TASK ITEM :: All of the records listed below should be retyped exactly.

(Items listed in a dataset)
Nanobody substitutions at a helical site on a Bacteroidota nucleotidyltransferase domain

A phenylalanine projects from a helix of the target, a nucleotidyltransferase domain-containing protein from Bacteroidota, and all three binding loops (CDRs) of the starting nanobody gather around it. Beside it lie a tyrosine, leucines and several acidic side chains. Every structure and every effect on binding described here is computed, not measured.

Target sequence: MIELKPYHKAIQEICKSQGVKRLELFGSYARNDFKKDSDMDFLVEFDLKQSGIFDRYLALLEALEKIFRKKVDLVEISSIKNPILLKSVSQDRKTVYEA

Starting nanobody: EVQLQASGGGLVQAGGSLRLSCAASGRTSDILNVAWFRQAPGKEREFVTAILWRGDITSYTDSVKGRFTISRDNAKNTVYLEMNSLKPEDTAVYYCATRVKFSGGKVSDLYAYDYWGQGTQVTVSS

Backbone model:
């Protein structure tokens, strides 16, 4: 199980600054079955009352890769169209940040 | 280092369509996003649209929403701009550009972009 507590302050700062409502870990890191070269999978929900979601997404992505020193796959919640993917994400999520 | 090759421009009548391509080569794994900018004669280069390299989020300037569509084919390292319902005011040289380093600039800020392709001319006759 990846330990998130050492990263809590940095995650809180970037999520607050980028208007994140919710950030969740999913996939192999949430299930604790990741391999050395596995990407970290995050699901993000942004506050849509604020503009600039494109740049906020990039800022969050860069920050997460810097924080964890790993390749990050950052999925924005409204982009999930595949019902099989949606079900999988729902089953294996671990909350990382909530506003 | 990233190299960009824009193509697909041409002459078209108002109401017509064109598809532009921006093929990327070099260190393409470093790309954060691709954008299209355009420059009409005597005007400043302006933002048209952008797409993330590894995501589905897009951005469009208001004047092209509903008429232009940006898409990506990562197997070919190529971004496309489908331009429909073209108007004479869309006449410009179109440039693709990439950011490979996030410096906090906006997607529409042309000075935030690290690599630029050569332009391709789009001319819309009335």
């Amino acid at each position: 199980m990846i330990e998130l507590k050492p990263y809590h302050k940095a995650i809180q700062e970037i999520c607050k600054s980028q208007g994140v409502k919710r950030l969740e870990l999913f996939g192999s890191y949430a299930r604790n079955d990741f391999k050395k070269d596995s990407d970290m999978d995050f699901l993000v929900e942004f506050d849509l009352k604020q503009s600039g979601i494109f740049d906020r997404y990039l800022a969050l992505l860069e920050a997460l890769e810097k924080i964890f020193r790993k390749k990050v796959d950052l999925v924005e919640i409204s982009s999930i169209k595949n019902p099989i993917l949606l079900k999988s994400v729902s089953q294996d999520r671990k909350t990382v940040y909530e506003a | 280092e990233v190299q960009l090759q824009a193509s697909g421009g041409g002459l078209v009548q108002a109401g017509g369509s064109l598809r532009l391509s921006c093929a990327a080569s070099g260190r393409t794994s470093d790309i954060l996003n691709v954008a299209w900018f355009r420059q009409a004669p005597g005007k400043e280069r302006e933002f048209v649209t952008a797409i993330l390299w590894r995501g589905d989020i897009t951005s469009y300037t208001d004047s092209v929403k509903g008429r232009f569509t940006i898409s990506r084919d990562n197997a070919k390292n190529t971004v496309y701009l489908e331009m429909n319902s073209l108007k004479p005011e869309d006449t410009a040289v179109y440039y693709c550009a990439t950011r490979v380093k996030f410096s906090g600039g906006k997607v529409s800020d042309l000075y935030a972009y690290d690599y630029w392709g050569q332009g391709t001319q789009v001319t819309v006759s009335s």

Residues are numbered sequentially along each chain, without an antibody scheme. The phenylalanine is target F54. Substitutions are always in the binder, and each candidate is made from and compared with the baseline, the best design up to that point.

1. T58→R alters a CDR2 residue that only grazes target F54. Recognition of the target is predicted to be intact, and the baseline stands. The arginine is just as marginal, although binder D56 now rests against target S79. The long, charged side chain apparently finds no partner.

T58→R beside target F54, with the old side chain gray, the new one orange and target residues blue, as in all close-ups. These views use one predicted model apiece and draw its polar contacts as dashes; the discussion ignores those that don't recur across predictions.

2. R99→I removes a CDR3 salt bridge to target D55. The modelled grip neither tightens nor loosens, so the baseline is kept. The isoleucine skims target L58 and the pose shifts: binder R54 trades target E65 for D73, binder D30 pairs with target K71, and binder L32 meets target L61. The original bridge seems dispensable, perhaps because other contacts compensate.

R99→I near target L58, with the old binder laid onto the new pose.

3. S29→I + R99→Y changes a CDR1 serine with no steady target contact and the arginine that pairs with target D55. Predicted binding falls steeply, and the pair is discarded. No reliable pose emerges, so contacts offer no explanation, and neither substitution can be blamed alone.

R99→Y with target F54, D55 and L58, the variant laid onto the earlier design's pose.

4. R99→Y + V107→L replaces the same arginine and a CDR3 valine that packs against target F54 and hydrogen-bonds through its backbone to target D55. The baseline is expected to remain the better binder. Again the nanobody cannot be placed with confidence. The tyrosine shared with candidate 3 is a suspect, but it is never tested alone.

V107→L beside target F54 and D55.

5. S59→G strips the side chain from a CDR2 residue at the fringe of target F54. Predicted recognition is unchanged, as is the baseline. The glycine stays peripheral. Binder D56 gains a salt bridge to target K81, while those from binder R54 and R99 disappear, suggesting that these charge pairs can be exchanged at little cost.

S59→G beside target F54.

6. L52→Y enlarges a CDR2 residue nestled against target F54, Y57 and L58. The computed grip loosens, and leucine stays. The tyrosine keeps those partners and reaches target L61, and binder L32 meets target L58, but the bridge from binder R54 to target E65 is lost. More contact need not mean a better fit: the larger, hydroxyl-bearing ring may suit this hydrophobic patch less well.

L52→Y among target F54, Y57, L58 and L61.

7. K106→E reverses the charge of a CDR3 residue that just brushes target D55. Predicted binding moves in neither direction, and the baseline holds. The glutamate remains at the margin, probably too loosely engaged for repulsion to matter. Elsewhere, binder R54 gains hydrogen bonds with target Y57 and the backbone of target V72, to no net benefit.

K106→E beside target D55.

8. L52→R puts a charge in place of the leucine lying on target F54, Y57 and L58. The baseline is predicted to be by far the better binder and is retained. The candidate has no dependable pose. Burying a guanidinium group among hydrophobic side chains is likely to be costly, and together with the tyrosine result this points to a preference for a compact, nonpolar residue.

EXPECTED ANSWER ::
Nanobody substitutions at a helical site on a Bacteroidota nucleotidyltransferase domain

A phenylalanine projects from a helix of the target, a nucleotidyltransferase domain-containing protein from Bacteroidota, and all three binding loops (CDRs) of the starting nanobody gather around it. Beside it lie a tyrosine, leucines and several acidic side chains. Every structure and every effect on binding described here is computed, not measured.

Target sequence: MIELKPYHKAIQEICKSQGVKRLELFGSYARNDFKKDSDMDFLVEFDLKQSGIFDRYLALLEALEKIFRKKVDLVEISSIKNPILLKSVSQDRKTVYEA

Starting nanobody: EVQLQASGGGLVQAGGSLRLSCAASGRTSDILNVAWFRQAPGKEREFVTAILWRGDITSYTDSVKGRFTISRDNAKNTVYLEMNSLKPEDTAVYYCATRVKFSGGKVSDLYAYDYWGQGTQVTVSS

Backbone model:
């Protein structure tokens, strides 16, 4: 199980600054079955009352890769169209940040 | 280092369509996003649209929403701009550009972009 507590302050700062409502870990890191070269999978929900979601997404992505020193796959919640993917994400999520 | 090759421009009548391509080569794994900018004669280069390299989020300037569509084919390292319902005011040289380093600039800020392709001319006759 990846330990998130050492990263809590940095995650809180970037999520607050980028208007994140919710950030969740999913996939192999949430299930604790990741391999050395596995990407970290995050699901993000942004506050849509604020503009600039494109740049906020990039800022969050860069920050997460810097924080964890790993390749990050950052999925924005409204982009999930595949019902099989949606079900999988729902089953294996671990909350990382909530506003 | 990233190299960009824009193509697909041409002459078209108002109401017509064109598809532009921006093929990327070099260190393409470093790309954060691709954008299209355009420059009409005597005007400043302006933002048209952008797409993330590894995501589905897009951005469009208001004047092209509903008429232009940006898409990506990562197997070919190529971004496309489908331009429909073209108007004479869309006449410009179109440039693709990439950011490979996030410096906090906006997607529409042309000075935030690290690599630029050569332009391709789009001319819309009335």
């Amino acid at each position: 199980m990846i330990e998130l507590k050492p990263y809590h302050k940095a995650i809180q700062e970037i999520c607050k600054s980028q208007g994140v409502k919710r950030l969740e870990l999913f996939g192999s890191y949430a299930r604790n079955d990741f391999k050395k070269d596995s990407d970290m999978d995050f699901l993000v929900e942004f506050d849509l009352k604020q503009s600039g979601i494109f740049d906020r997404y990039l800022a969050l992505l860069e920050a997460l890769e810097k924080i964890f020193r790993k390749k990050v796959d950052l999925v924005e919640i409204s982009s999930i169209k595949n019902p099989i993917l949606l079900k999988s994400v729902s089953q294996d999520r671990k909350t990382v940040y909530e506003a | 280092e990233v190299q960009l090759q824009a193509s697909g421009g041409g002459l078209v009548q108002a109401g017509g369509s064109l598809r532009l391509s921006c093929a990327a080569s070099g260190r393409t794994s470093d790309i954060l996003n691709v954008a299209w900018f355009r420059q009409a004669p005597g005007k400043e280069r302006e933002f048209v649209t952008a797409i993330l390299w590894r995501g589905d989020i897009t951005s469009y300037t208001d004047s092209v929403k509903g008429r232009f569509t940006i898409s990506r084919d990562n197997a070919k390292n190529t971004v496309y701009l489908e331009m429909n319902s073209l108007k004479p005011e869309d006449t410009a040289v179109y440039y693709c550009a990439t950011r490979v380093k996030f410096s906090g600039g906006k997607v529409s800020d042309l000075y935030a972009y690290d690599y630029w392709g050569q332009g391709t001319q789009v001319t819309v006759s009335s």

Residues are numbered sequentially along each chain, without an antibody scheme. The phenylalanine is target F54. Substitutions are always in the binder, and each candidate is made from and compared with the baseline, the best design up to that point.

1. T58→R alters a CDR2 residue that only grazes target F54. Recognition of the target is predicted to be intact, and the baseline stands. The arginine is just as marginal, although binder D56 now rests against target S79. The long, charged side chain apparently finds no partner.

T58→R beside target F54, with the old side chain gray, the new one orange and target residues blue, as in all close-ups. These views use one predicted model apiece and draw its polar contacts as dashes; the discussion ignores those that don't recur across predictions.

2. R99→I removes a CDR3 salt bridge to target D55. The modelled grip neither tightens nor loosens, so the baseline is kept. The isoleucine skims target L58 and the pose shifts: binder R54 trades target E65 for D73, binder D30 pairs with target K71, and binder L32 meets target L61. The original bridge seems dispensable, perhaps because other contacts compensate.

R99→I near target L58, with the old binder laid onto the new pose.

3. S29→I + R99→Y changes a CDR1 serine with no steady target contact and the arginine that pairs with target D55. Predicted binding falls steeply, and the pair is discarded. No reliable pose emerges, so contacts offer no explanation, and neither substitution can be blamed alone.

R99→Y with target F54, D55 and L58, the variant laid onto the earlier design's pose.

4. R99→Y + V107→L replaces the same arginine and a CDR3 valine that packs against target F54 and hydrogen-bonds through its backbone to target D55. The baseline is expected to remain the better binder. Again the nanobody cannot be placed with confidence. The tyrosine shared with candidate 3 is a suspect, but it is never tested alone.

V107→L beside target F54 and D55.

5. S59→G strips the side chain from a CDR2 residue at the fringe of target F54. Predicted recognition is unchanged, as is the baseline. The glycine stays peripheral. Binder D56 gains a salt bridge to target K81, while those from binder R54 and R99 disappear, suggesting that these charge pairs can be exchanged at little cost.

S59→G beside target F54.

6. L52→Y enlarges a CDR2 residue nestled against target F54, Y57 and L58. The computed grip loosens, and leucine stays. The tyrosine keeps those partners and reaches target L61, and binder L32 meets target L58, but the bridge from binder R54 to target E65 is lost. More contact need not mean a better fit: the larger, hydroxyl-bearing ring may suit this hydrophobic patch less well.

L52→Y among target F54, Y57, L58 and L61.

7. K106→E reverses the charge of a CDR3 residue that just brushes target D55. Predicted binding moves in neither direction, and the baseline holds. The glutamate remains at the margin, probably too loosely engaged for repulsion to matter. Elsewhere, binder R54 gains hydrogen bonds with target Y57 and the backbone of target V72, to no net benefit.

K106→E beside target D55.

8. L52→R puts a charge in place of the leucine lying on target F54, Y57 and L58. The baseline is predicted to be by far the better binder and is retained. The candidate has no dependable pose. Burying a guanidinium group among hydrophobic side chains is likely to be costly, and together with the tyrosine result this points to a preference for a compact, nonpolar residue.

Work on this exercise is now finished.